- _EXERCISE INSTRUCTIONS_
Nothing but the pictures should be dropped; repeat the rest of the data below exactly.

Start of SOURCE MATERIAL

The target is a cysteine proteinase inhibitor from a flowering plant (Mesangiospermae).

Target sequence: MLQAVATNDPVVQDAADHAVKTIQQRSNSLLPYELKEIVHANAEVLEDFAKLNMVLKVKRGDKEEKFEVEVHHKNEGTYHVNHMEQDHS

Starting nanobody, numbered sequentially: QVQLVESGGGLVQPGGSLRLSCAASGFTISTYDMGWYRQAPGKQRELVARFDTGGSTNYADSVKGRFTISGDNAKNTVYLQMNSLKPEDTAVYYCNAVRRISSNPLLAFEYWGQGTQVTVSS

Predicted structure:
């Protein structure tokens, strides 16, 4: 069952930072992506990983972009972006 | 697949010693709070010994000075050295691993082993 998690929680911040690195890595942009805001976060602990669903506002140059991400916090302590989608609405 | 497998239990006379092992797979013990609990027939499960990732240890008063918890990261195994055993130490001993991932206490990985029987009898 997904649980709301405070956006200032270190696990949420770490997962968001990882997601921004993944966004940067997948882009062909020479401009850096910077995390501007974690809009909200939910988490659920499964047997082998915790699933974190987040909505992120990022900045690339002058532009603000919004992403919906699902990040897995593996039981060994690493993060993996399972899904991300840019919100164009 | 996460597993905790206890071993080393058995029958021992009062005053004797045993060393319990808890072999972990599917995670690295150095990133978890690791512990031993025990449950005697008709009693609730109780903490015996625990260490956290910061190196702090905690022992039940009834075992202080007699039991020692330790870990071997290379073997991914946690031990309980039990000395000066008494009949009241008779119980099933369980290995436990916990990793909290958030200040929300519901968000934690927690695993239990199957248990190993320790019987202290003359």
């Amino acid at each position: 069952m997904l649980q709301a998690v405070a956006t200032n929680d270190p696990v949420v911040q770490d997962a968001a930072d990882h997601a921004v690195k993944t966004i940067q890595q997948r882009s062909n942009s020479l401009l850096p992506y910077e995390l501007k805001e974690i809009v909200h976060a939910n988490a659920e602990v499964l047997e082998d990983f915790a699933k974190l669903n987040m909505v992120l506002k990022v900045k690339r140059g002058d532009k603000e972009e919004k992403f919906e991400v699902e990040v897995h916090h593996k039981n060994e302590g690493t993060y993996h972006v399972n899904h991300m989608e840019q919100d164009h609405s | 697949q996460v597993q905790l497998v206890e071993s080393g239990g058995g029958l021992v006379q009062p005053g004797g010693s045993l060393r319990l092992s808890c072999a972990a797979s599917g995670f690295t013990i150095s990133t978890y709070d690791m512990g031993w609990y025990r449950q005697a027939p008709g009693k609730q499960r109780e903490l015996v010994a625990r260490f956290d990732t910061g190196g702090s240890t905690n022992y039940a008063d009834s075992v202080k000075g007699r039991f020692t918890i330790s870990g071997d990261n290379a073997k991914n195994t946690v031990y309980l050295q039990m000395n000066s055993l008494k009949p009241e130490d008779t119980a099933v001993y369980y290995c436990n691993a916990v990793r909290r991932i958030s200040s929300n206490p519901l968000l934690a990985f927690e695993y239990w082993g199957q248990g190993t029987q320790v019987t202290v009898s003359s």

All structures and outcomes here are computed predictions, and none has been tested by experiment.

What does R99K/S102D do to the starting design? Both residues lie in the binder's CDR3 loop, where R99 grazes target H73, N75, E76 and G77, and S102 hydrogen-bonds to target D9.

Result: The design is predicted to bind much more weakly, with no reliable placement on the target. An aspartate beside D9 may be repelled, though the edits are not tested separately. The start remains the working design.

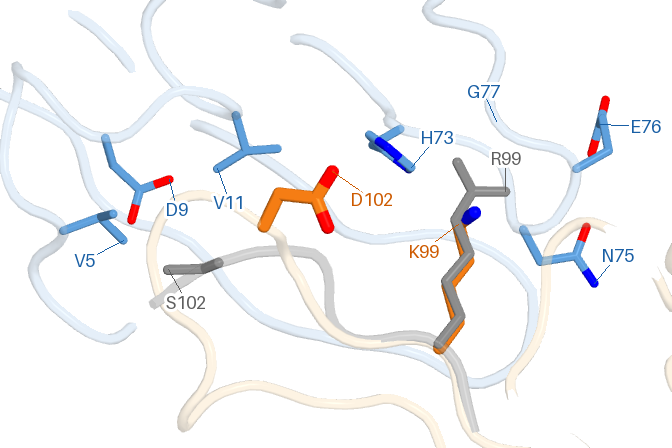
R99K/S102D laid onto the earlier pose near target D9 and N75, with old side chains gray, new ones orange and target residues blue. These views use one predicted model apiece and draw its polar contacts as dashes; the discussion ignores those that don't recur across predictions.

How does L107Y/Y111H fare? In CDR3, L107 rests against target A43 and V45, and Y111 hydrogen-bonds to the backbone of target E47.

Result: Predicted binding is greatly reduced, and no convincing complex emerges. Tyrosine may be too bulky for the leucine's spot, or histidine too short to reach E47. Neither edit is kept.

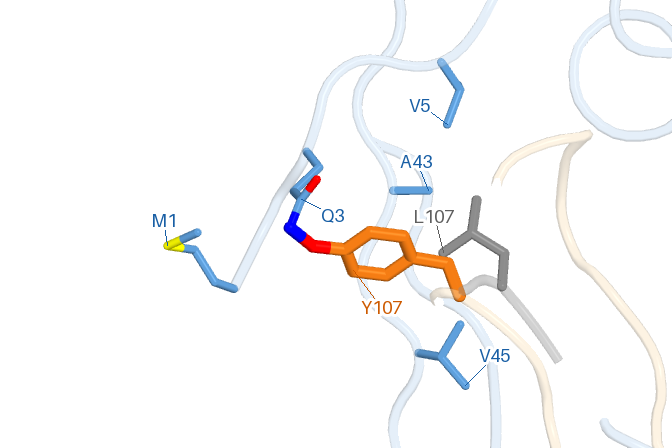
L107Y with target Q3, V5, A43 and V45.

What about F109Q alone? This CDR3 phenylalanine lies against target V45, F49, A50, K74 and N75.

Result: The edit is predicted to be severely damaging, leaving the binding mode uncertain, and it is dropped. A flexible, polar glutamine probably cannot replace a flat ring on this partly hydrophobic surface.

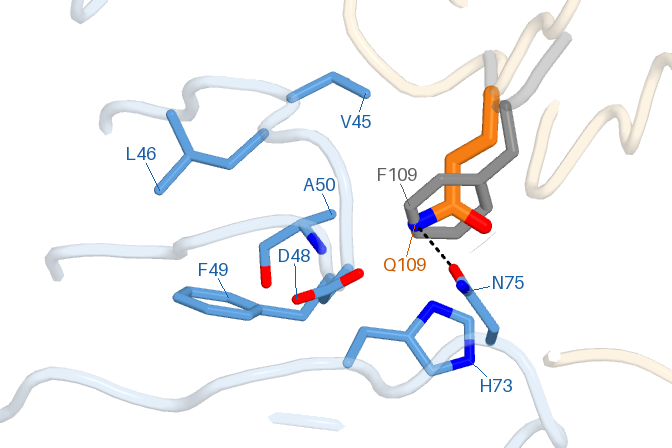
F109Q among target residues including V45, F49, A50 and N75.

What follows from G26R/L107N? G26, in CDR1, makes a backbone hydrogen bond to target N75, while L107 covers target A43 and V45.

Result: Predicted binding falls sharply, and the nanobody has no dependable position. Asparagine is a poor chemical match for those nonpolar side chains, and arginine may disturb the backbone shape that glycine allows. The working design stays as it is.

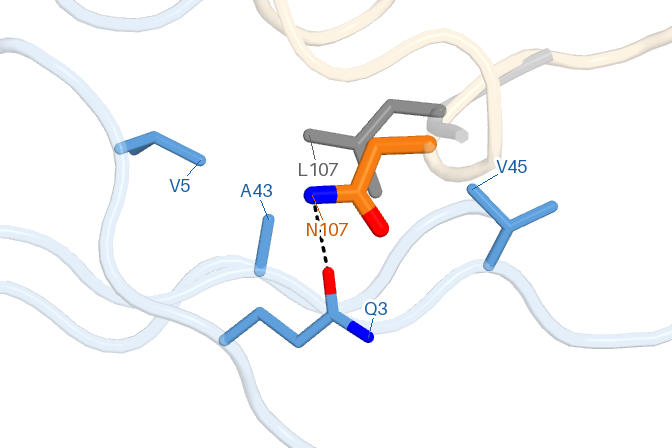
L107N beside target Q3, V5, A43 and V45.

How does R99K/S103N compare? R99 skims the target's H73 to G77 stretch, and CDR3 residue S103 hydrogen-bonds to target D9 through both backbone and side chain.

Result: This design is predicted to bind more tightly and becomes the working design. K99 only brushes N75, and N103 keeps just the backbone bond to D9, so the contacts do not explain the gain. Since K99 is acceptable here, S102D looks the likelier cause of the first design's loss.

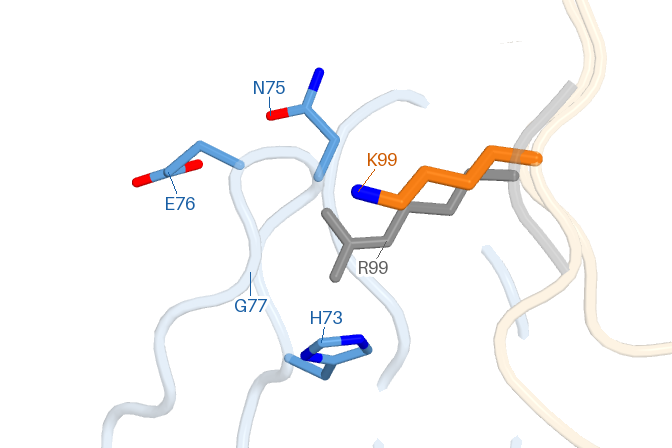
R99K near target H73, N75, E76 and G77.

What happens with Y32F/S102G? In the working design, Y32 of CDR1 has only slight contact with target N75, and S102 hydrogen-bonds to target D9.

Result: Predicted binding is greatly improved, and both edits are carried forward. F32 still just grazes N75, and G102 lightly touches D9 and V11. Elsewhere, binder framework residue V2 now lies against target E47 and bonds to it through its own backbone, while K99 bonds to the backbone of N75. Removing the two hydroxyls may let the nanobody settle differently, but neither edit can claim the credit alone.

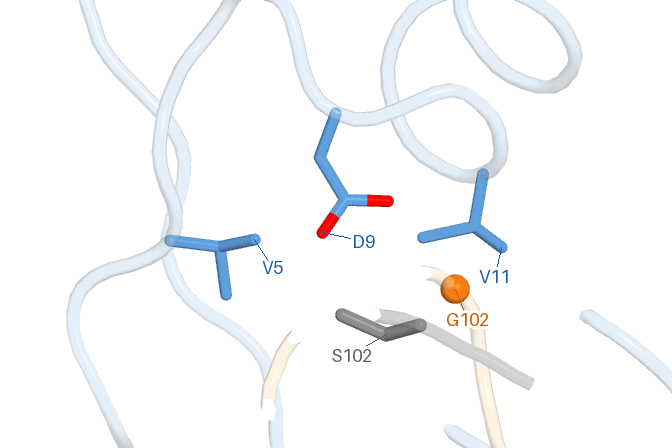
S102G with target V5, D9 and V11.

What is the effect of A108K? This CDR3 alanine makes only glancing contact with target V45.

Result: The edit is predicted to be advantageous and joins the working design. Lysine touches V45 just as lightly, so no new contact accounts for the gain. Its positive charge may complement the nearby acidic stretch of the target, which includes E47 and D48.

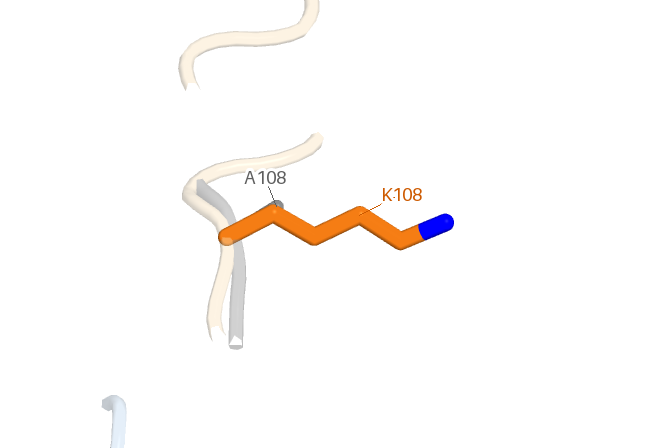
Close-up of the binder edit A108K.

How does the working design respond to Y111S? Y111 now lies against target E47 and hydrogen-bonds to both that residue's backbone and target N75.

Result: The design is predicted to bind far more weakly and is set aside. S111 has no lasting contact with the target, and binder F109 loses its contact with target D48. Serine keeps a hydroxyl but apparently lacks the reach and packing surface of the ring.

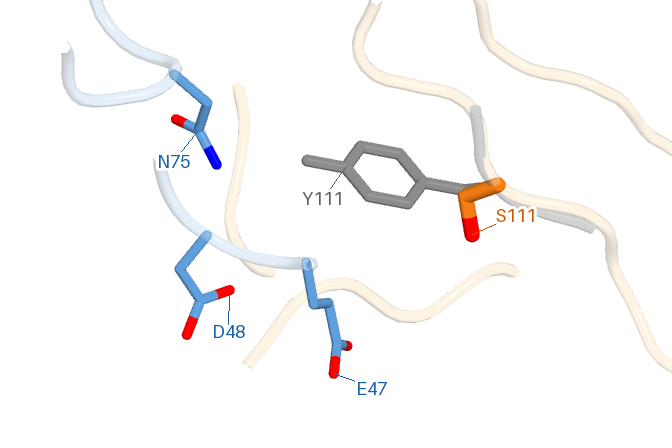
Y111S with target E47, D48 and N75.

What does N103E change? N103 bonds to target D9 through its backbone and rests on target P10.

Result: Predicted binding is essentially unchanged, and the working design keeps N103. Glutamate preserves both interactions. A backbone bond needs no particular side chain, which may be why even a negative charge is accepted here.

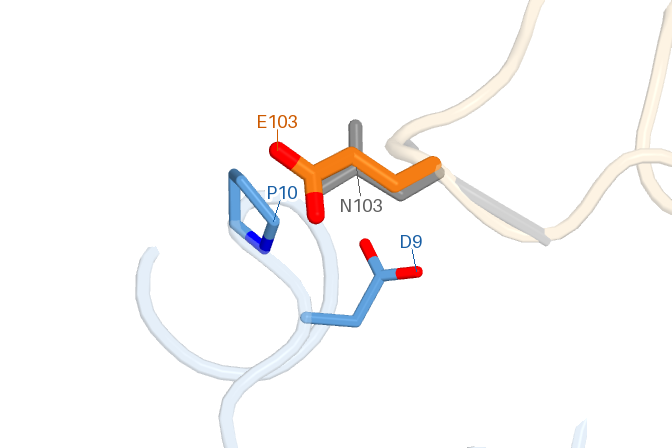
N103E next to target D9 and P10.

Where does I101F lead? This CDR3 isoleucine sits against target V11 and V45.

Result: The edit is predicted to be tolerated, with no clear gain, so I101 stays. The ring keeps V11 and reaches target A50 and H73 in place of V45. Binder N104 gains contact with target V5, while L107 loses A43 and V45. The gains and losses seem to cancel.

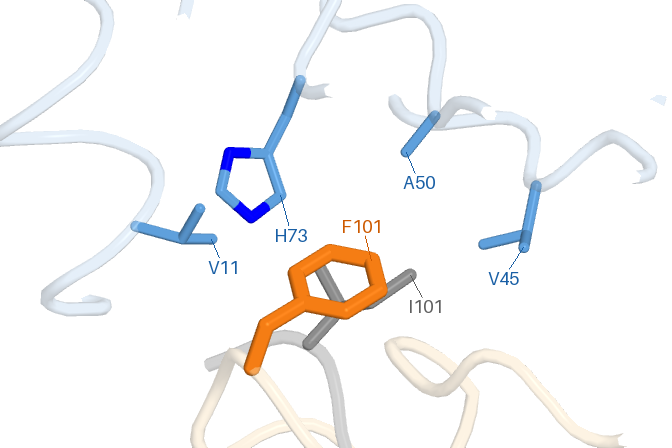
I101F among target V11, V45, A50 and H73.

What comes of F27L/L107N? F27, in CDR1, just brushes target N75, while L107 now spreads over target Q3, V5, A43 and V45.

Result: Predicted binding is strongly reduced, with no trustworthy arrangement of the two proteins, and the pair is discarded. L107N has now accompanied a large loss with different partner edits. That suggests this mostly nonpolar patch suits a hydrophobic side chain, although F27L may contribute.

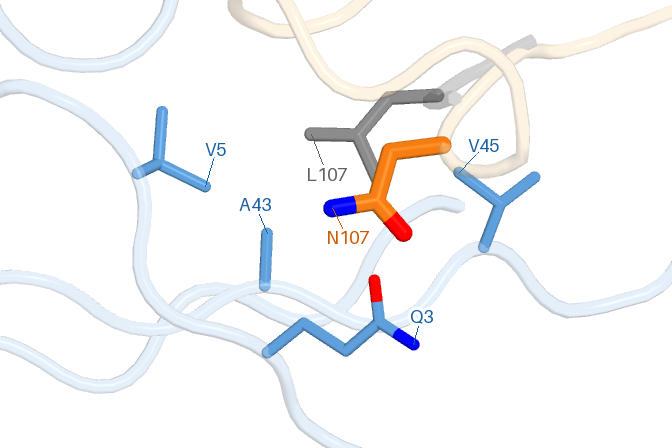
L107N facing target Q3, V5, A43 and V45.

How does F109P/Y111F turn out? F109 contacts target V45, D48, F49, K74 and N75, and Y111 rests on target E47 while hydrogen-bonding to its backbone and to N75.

End of SOURCE MATERIAL

- _RESULT_
The target is a cysteine proteinase inhibitor from a flowering plant (Mesangiospermae).

Target sequence: MLQAVATNDPVVQDAADHAVKTIQQRSNSLLPYELKEIVHANAEVLEDFAKLNMVLKVKRGDKEEKFEVEVHHKNEGTYHVNHMEQDHS

Starting nanobody, numbered sequentially: QVQLVESGGGLVQPGGSLRLSCAASGFTISTYDMGWYRQAPGKQRELVARFDTGGSTNYADSVKGRFTISGDNAKNTVYLQMNSLKPEDTAVYYCNAVRRISSNPLLAFEYWGQGTQVTVSS

Predicted structure:
């Protein structure tokens, strides 16, 4: 069952930072992506990983972009972006 | 697949010693709070010994000075050295691993082993 998690929680911040690195890595942009805001976060602990669903506002140059991400916090302590989608609405 | 497998239990006379092992797979013990609990027939499960990732240890008063918890990261195994055993130490001993991932206490990985029987009898 997904649980709301405070956006200032270190696990949420770490997962968001990882997601921004993944966004940067997948882009062909020479401009850096910077995390501007974690809009909200939910988490659920499964047997082998915790699933974190987040909505992120990022900045690339002058532009603000919004992403919906699902990040897995593996039981060994690493993060993996399972899904991300840019919100164009 | 996460597993905790206890071993080393058995029958021992009062005053004797045993060393319990808890072999972990599917995670690295150095990133978890690791512990031993025990449950005697008709009693609730109780903490015996625990260490956290910061190196702090905690022992039940009834075992202080007699039991020692330790870990071997290379073997991914946690031990309980039990000395000066008494009949009241008779119980099933369980290995436990916990990793909290958030200040929300519901968000934690927690695993239990199957248990190993320790019987202290003359």
């Amino acid at each position: 069952m997904l649980q709301a998690v405070a956006t200032n929680d270190p696990v949420v911040q770490d997962a968001a930072d990882h997601a921004v690195k993944t966004i940067q890595q997948r882009s062909n942009s020479l401009l850096p992506y910077e995390l501007k805001e974690i809009v909200h976060a939910n988490a659920e602990v499964l047997e082998d990983f915790a699933k974190l669903n987040m909505v992120l506002k990022v900045k690339r140059g002058d532009k603000e972009e919004k992403f919906e991400v699902e990040v897995h916090h593996k039981n060994e302590g690493t993060y993996h972006v399972n899904h991300m989608e840019q919100d164009h609405s | 697949q996460v597993q905790l497998v206890e071993s080393g239990g058995g029958l021992v006379q009062p005053g004797g010693s045993l060393r319990l092992s808890c072999a972990a797979s599917g995670f690295t013990i150095s990133t978890y709070d690791m512990g031993w609990y025990r449950q005697a027939p008709g009693k609730q499960r109780e903490l015996v010994a625990r260490f956290d990732t910061g190196g702090s240890t905690n022992y039940a008063d009834s075992v202080k000075g007699r039991f020692t918890i330790s870990g071997d990261n290379a073997k991914n195994t946690v031990y309980l050295q039990m000395n000066s055993l008494k009949p009241e130490d008779t119980a099933v001993y369980y290995c436990n691993a916990v990793r909290r991932i958030s200040s929300n206490p519901l968000l934690a990985f927690e695993y239990w082993g199957q248990g190993t029987q320790v019987t202290v009898s003359s």

All structures and outcomes here are computed predictions, and none has been tested by experiment.

What does R99K/S102D do to the starting design? Both residues lie in the binder's CDR3 loop, where R99 grazes target H73, N75, E76 and G77, and S102 hydrogen-bonds to target D9.

Result: The design is predicted to bind much more weakly, with no reliable placement on the target. An aspartate beside D9 may be repelled, though the edits are not tested separately. The start remains the working design.

R99K/S102D laid onto the earlier pose near target D9 and N75, with old side chains gray, new ones orange and target residues blue. These views use one predicted model apiece and draw its polar contacts as dashes; the discussion ignores those that don't recur across predictions.

How does L107Y/Y111H fare? In CDR3, L107 rests against target A43 and V45, and Y111 hydrogen-bonds to the backbone of target E47.

Result: Predicted binding is greatly reduced, and no convincing complex emerges. Tyrosine may be too bulky for the leucine's spot, or histidine too short to reach E47. Neither edit is kept.

L107Y with target Q3, V5, A43 and V45.

What about F109Q alone? This CDR3 phenylalanine lies against target V45, F49, A50, K74 and N75.

Result: The edit is predicted to be severely damaging, leaving the binding mode uncertain, and it is dropped. A flexible, polar glutamine probably cannot replace a flat ring on this partly hydrophobic surface.

F109Q among target residues including V45, F49, A50 and N75.

What follows from G26R/L107N? G26, in CDR1, makes a backbone hydrogen bond to target N75, while L107 covers target A43 and V45.

Result: Predicted binding falls sharply, and the nanobody has no dependable position. Asparagine is a poor chemical match for those nonpolar side chains, and arginine may disturb the backbone shape that glycine allows. The working design stays as it is.

L107N beside target Q3, V5, A43 and V45.

How does R99K/S103N compare? R99 skims the target's H73 to G77 stretch, and CDR3 residue S103 hydrogen-bonds to target D9 through both backbone and side chain.

Result: This design is predicted to bind more tightly and becomes the working design. K99 only brushes N75, and N103 keeps just the backbone bond to D9, so the contacts do not explain the gain. Since K99 is acceptable here, S102D looks the likelier cause of the first design's loss.

R99K near target H73, N75, E76 and G77.

What happens with Y32F/S102G? In the working design, Y32 of CDR1 has only slight contact with target N75, and S102 hydrogen-bonds to target D9.

Result: Predicted binding is greatly improved, and both edits are carried forward. F32 still just grazes N75, and G102 lightly touches D9 and V11. Elsewhere, binder framework residue V2 now lies against target E47 and bonds to it through its own backbone, while K99 bonds to the backbone of N75. Removing the two hydroxyls may let the nanobody settle differently, but neither edit can claim the credit alone.

S102G with target V5, D9 and V11.

What is the effect of A108K? This CDR3 alanine makes only glancing contact with target V45.

Result: The edit is predicted to be advantageous and joins the working design. Lysine touches V45 just as lightly, so no new contact accounts for the gain. Its positive charge may complement the nearby acidic stretch of the target, which includes E47 and D48.

Close-up of the binder edit A108K.

How does the working design respond to Y111S? Y111 now lies against target E47 and hydrogen-bonds to both that residue's backbone and target N75.

Result: The design is predicted to bind far more weakly and is set aside. S111 has no lasting contact with the target, and binder F109 loses its contact with target D48. Serine keeps a hydroxyl but apparently lacks the reach and packing surface of the ring.

Y111S with target E47, D48 and N75.

What does N103E change? N103 bonds to target D9 through its backbone and rests on target P10.

Result: Predicted binding is essentially unchanged, and the working design keeps N103. Glutamate preserves both interactions. A backbone bond needs no particular side chain, which may be why even a negative charge is accepted here.

N103E next to target D9 and P10.

Where does I101F lead? This CDR3 isoleucine sits against target V11 and V45.

Result: The edit is predicted to be tolerated, with no clear gain, so I101 stays. The ring keeps V11 and reaches target A50 and H73 in place of V45. Binder N104 gains contact with target V5, while L107 loses A43 and V45. The gains and losses seem to cancel.

I101F among target V11, V45, A50 and H73.

What comes of F27L/L107N? F27, in CDR1, just brushes target N75, while L107 now spreads over target Q3, V5, A43 and V45.

Result: Predicted binding is strongly reduced, with no trustworthy arrangement of the two proteins, and the pair is discarded. L107N has now accompanied a large loss with different partner edits. That suggests this mostly nonpolar patch suits a hydrophobic side chain, although F27L may contribute.

L107N facing target Q3, V5, A43 and V45.

How does F109P/Y111F turn out? F109 contacts target V45, D48, F49, K74 and N75, and Y111 rests on target E47 while hydrogen-bonding to its backbone and to N75.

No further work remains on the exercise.